+++ GIVEN DATA
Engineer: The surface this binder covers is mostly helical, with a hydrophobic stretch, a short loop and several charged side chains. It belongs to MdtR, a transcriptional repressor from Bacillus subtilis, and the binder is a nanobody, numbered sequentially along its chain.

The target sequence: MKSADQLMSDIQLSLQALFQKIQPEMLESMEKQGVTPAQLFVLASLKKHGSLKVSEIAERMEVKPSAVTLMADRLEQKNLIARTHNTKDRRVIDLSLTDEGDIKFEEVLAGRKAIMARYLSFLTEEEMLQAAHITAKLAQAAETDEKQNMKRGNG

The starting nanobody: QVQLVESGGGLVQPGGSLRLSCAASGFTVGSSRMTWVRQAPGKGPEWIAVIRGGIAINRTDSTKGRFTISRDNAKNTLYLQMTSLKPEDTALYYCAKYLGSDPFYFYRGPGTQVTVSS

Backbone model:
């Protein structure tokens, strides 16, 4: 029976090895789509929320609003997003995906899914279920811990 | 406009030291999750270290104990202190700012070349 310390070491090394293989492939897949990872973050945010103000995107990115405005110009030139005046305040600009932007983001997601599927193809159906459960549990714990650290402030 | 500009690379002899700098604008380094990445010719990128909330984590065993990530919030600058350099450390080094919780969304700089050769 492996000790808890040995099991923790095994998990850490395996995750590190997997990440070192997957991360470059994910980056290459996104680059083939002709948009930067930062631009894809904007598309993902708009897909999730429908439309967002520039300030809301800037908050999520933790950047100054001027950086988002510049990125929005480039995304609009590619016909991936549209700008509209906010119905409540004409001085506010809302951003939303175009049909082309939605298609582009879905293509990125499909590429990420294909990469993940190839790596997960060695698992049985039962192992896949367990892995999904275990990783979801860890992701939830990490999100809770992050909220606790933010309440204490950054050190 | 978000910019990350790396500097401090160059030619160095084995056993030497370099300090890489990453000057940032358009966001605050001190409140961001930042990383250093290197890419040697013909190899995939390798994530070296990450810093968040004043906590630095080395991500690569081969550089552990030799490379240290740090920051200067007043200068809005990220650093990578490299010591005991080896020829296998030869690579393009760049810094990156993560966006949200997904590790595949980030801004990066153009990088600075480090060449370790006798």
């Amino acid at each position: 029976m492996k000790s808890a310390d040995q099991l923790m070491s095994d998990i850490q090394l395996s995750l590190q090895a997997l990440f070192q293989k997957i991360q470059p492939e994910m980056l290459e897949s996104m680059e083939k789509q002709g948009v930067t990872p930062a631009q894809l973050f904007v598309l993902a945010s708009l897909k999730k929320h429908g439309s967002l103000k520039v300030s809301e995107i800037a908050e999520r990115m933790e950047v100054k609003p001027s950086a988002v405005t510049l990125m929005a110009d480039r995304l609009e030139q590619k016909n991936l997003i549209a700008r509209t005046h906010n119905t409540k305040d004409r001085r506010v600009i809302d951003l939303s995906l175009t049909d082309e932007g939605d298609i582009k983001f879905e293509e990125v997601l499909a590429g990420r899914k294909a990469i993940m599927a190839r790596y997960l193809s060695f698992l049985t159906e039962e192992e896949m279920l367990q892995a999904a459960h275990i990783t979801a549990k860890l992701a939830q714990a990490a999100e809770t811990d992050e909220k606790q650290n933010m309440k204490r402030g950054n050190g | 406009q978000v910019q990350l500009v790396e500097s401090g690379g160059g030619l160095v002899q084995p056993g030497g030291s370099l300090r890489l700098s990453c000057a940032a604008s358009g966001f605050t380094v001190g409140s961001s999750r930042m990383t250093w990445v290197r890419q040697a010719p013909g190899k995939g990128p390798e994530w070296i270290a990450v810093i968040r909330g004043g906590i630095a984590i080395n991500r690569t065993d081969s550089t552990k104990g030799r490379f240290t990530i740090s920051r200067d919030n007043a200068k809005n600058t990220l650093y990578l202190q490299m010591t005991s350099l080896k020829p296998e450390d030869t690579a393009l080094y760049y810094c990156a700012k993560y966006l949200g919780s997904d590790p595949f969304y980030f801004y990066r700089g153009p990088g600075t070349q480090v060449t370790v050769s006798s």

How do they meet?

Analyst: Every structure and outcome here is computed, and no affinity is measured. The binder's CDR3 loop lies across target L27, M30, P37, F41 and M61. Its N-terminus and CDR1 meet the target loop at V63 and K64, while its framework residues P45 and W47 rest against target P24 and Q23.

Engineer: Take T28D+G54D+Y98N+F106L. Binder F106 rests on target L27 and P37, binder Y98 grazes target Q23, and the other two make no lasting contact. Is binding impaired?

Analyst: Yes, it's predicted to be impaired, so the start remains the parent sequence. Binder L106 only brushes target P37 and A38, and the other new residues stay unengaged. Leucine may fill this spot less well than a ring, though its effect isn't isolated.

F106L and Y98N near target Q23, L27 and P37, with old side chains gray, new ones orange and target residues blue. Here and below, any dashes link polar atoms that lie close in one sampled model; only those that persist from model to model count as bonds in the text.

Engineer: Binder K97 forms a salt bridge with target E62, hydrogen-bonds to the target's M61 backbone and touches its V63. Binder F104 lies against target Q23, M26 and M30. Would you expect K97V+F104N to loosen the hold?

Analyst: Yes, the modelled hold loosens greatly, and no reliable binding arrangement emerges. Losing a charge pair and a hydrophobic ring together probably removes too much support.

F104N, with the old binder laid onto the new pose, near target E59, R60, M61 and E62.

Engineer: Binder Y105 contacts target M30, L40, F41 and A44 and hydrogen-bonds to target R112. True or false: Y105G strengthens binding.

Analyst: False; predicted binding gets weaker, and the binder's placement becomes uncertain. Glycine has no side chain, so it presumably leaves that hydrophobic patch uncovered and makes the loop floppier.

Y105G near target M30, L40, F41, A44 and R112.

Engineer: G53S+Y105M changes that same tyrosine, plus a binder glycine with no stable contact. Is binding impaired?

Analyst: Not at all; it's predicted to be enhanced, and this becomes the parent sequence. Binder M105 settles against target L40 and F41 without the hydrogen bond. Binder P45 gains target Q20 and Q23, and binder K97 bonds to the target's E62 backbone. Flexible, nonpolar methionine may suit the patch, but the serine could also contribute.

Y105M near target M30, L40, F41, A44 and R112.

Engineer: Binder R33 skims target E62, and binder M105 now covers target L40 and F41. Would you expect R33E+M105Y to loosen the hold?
++++++
+++ GIVEN DATA
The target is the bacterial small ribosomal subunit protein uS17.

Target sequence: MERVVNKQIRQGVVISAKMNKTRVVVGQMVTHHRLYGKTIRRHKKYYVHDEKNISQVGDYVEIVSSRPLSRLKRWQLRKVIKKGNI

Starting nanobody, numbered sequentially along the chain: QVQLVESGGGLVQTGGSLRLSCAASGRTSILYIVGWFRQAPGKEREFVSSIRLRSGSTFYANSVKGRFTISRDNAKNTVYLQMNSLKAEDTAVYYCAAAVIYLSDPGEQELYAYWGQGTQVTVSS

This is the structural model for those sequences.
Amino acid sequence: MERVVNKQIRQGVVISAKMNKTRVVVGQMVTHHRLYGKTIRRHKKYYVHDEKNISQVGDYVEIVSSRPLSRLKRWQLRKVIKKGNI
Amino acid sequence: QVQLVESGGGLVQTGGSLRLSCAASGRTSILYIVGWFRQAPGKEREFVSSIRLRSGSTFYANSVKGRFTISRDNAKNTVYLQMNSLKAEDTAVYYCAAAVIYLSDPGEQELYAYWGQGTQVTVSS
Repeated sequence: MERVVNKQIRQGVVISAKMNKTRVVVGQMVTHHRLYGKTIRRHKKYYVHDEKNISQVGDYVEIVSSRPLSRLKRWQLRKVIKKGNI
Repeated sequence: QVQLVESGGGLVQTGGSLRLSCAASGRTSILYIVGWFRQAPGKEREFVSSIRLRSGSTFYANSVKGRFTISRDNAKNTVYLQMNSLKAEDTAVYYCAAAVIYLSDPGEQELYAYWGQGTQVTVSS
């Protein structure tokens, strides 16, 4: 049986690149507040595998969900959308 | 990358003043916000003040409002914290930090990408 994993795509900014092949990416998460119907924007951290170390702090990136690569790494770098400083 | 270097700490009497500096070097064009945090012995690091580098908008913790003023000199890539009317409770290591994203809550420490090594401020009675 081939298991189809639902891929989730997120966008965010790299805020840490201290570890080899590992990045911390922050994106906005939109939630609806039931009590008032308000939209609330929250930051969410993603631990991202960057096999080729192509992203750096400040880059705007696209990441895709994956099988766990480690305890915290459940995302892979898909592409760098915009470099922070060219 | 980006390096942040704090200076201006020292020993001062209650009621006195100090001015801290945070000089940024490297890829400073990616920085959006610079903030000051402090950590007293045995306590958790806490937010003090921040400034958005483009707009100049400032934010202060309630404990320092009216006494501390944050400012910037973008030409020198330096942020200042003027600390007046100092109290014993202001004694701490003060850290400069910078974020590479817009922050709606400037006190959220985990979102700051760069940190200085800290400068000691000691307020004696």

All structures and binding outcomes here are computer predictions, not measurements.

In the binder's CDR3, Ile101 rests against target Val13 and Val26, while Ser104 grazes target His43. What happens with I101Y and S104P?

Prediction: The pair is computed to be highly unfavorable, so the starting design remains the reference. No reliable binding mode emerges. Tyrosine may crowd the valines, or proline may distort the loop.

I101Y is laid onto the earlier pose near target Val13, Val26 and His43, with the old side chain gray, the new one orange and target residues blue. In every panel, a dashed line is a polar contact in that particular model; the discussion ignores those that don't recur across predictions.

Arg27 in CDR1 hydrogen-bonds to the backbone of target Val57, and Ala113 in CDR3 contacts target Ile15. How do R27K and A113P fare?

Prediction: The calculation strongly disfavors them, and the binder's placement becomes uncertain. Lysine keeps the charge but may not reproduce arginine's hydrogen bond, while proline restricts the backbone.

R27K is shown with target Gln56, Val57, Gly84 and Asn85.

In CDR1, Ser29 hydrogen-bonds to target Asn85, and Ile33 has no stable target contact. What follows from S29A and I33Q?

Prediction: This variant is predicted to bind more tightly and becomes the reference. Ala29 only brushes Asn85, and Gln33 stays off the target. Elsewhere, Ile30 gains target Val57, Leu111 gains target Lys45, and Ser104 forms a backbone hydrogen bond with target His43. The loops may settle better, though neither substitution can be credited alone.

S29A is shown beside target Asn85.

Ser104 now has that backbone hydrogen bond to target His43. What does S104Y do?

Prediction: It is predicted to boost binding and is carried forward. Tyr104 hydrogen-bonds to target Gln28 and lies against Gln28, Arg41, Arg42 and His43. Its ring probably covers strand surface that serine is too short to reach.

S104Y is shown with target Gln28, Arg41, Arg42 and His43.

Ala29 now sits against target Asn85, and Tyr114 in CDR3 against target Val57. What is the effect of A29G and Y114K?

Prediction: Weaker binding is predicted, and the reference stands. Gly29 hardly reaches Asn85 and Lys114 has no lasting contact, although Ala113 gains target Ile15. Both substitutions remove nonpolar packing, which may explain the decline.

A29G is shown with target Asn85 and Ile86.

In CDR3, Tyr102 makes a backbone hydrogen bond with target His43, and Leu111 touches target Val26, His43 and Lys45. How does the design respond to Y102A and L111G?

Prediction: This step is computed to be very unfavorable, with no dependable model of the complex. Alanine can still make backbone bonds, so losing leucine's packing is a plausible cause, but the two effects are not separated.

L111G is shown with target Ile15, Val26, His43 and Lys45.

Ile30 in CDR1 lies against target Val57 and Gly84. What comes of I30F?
++++++
+++ GIVEN DATA
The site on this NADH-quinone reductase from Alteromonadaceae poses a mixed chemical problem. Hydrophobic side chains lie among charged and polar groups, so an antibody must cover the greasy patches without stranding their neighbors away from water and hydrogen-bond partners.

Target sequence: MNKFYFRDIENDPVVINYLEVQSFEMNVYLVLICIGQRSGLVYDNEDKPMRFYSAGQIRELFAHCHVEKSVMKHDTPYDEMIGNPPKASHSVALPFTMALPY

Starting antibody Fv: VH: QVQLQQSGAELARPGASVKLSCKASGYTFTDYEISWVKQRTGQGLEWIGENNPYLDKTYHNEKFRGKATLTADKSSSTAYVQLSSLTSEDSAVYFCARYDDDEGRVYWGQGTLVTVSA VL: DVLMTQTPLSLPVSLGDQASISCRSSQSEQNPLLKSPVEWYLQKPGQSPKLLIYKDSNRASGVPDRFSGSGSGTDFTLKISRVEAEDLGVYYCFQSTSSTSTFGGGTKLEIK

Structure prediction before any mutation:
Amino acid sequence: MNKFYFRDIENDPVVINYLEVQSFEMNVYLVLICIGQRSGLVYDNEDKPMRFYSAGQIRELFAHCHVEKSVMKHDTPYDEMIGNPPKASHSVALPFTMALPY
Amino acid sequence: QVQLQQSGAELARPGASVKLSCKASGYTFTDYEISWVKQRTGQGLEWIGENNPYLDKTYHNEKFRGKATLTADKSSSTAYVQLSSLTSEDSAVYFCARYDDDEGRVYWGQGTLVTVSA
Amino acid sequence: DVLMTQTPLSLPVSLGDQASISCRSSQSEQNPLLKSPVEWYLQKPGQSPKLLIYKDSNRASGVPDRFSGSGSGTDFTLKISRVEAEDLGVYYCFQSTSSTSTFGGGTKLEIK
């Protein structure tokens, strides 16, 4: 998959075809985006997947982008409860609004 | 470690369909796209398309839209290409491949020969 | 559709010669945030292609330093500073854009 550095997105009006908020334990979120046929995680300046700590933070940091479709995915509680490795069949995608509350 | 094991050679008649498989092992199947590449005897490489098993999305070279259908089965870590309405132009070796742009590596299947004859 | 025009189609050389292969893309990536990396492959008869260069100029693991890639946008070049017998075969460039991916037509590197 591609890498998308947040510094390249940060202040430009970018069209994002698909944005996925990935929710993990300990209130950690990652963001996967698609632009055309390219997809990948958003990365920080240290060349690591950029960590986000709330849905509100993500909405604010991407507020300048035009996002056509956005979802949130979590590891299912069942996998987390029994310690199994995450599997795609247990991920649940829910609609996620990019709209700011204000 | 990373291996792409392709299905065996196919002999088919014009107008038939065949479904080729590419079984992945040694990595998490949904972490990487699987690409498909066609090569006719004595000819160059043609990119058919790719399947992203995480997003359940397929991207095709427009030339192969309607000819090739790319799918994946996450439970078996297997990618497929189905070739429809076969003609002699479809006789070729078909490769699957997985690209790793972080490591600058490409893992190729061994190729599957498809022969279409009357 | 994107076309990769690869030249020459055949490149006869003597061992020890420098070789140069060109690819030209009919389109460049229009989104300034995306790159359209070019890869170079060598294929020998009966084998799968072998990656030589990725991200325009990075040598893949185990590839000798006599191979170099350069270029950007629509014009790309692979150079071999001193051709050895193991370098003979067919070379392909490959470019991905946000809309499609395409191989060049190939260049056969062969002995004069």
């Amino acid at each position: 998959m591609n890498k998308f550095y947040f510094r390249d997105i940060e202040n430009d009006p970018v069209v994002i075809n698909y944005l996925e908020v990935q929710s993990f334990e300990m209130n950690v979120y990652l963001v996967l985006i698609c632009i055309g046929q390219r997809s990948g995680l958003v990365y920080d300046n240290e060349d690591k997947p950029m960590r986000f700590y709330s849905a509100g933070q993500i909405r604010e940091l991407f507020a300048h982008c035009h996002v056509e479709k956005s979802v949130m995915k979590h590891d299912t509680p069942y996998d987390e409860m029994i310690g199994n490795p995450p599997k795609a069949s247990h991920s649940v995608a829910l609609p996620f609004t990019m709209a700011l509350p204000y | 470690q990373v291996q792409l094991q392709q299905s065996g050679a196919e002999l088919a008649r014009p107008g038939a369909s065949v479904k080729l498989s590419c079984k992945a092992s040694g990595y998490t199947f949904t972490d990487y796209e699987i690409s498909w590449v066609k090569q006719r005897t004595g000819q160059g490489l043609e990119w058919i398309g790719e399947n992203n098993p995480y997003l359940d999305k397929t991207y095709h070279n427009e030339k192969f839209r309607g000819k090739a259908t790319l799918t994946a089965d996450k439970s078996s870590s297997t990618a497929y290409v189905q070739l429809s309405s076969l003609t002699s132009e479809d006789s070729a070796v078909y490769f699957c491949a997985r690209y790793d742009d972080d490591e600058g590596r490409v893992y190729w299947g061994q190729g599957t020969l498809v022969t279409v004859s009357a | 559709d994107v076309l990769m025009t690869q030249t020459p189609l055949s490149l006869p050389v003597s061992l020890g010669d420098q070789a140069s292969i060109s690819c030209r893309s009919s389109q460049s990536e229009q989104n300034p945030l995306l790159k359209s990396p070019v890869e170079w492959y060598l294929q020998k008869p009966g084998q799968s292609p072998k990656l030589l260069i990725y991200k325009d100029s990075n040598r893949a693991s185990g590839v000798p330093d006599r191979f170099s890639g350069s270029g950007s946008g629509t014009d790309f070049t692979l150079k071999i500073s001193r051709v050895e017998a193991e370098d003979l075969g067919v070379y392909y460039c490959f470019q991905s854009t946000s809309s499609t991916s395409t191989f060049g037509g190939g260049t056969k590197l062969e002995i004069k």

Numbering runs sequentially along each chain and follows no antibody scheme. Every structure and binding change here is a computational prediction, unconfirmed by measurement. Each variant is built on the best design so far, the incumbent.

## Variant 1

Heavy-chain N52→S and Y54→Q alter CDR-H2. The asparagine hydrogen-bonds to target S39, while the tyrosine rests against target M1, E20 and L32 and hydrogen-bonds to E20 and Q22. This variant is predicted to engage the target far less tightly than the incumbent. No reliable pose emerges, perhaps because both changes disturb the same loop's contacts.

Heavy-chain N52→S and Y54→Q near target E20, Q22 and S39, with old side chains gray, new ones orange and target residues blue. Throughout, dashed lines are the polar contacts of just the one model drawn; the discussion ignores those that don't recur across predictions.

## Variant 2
++++++
→ **THE TASK**
Find every line of the data that includes the string "unfavorable". Copy each of those lines.

→ **REPLY TO THE EXERCISE**
Prediction: The pair is computed to be highly unfavorable, so the starting design remains the reference. No reliable binding mode emerges. Tyrosine may crowd the valines, or proline may distort the loop.
Prediction: This step is computed to be very unfavorable, with no dependable model of the complex. Alanine can still make backbone bonds, so losing leucine's packing is a plausible cause, but the two effects are not separated.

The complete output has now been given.